Statistical analysis
The median for continuous variables were compared by using Mann-Whitney test. Unordered categorical variables were compared using the chi square test, and the Fisher exact test was used when the sample was limited. Kruskal-Wallis test was used to compare ordered categorical variables across groups.
Multivariable binary stepwise logistic regression analysis was used to assess risk factors associated with progression to severity. Ordered logistic regression analysis was applied to evaluate the factors affecting virus clearance (duration of virus clearance is converted into an ordered variable: ≤15d, 15-30d, >30d). All statistical analyses were performed using R (version 3.6.3). The ggplot2 package was used to plot. A two-tailed p value of less than 0.05 was considered to be statistically significant.
Data Availability
All data generated or analyzed during this study are included in this published article.

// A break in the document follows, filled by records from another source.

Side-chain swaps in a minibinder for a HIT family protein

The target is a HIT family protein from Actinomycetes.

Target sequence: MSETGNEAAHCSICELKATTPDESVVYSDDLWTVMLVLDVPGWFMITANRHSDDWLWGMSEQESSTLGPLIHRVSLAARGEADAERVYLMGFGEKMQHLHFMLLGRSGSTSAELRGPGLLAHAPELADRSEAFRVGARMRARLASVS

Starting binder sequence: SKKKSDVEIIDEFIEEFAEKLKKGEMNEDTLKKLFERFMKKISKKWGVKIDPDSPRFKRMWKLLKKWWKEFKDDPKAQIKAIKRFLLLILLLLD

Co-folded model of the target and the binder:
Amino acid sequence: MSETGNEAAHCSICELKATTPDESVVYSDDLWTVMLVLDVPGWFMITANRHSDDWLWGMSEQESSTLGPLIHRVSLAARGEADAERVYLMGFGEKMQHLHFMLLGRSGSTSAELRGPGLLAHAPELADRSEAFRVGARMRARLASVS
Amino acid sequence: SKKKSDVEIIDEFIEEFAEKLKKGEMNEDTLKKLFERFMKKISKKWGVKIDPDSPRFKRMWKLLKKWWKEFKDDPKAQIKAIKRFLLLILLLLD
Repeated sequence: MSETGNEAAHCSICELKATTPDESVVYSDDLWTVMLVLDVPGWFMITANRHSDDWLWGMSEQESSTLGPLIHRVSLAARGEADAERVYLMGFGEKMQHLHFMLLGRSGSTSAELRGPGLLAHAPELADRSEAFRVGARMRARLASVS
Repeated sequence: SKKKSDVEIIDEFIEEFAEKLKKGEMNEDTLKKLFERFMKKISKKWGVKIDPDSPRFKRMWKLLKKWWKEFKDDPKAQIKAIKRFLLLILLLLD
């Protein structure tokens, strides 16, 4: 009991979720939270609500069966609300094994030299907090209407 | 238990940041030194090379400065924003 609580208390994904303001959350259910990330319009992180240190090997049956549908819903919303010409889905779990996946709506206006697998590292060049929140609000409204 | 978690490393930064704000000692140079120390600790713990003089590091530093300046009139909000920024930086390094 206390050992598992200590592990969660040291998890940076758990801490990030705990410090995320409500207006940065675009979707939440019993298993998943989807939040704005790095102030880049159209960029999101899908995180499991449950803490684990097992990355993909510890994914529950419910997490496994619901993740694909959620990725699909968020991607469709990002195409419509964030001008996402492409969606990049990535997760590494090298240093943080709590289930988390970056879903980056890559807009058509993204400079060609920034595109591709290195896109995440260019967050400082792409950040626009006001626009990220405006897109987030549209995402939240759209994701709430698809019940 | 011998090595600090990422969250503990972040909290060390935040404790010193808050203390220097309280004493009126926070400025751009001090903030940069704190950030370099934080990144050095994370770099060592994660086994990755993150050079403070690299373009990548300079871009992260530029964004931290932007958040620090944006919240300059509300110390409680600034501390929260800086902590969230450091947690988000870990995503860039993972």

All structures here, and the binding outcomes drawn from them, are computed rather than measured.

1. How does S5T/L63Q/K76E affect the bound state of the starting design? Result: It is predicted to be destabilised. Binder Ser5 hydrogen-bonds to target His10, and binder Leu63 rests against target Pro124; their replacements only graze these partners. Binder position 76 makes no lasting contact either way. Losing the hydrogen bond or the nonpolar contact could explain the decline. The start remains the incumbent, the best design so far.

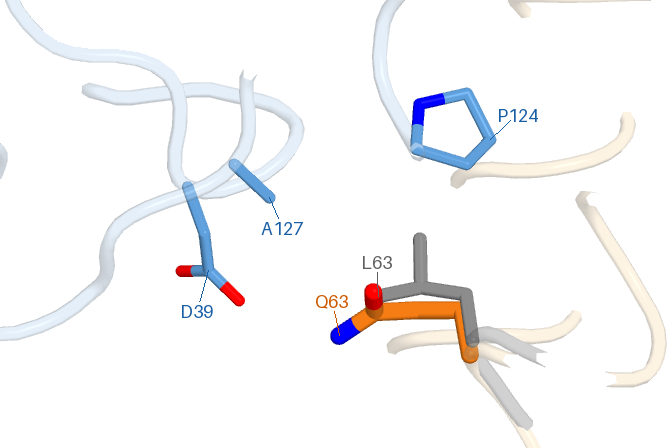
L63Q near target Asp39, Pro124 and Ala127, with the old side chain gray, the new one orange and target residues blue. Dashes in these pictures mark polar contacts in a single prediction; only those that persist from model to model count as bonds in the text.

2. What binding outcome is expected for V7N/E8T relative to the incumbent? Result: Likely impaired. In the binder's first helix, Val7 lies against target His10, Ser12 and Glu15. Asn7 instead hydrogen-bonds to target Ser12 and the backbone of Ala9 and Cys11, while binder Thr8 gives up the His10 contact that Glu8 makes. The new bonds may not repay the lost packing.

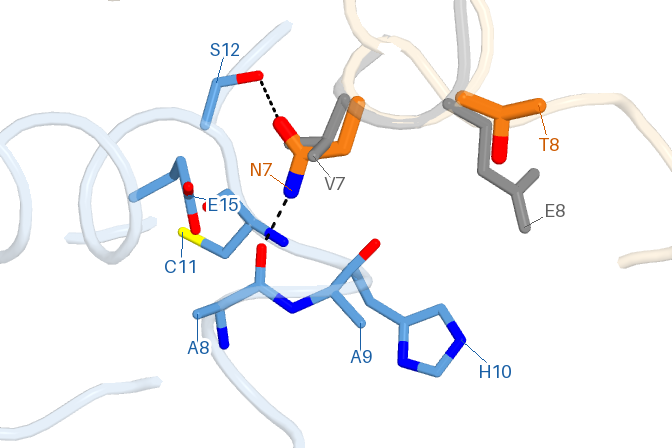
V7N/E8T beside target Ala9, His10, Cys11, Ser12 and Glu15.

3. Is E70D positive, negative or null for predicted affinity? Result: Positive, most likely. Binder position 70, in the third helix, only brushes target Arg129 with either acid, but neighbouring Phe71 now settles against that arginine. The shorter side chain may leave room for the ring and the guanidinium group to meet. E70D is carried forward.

Author contributions CG performed the literature search, reviewed articles, completed the data analysis using the R (version 3.6.3) and wrote the manuscript. LW and KD collected clinical information of patients with COVID-19. YJ and QP reviewed the articles and provided secondary reviews during the manuscript preparation. JY designed the analysis and revised the manuscript.
Competing interests There is no conflict of interest.
Informed consent Because of the retrospective nature of the study, the Ethics Committee of the Frist People’s Hospital of Yueyang determined that no patient consent was required.
Ethics approval All experimental protocols were approved by the Ethics Committee of the Frist People’s Hospital of Yueyang. All methods were carried out in accordance with relevant guidelines and regulations.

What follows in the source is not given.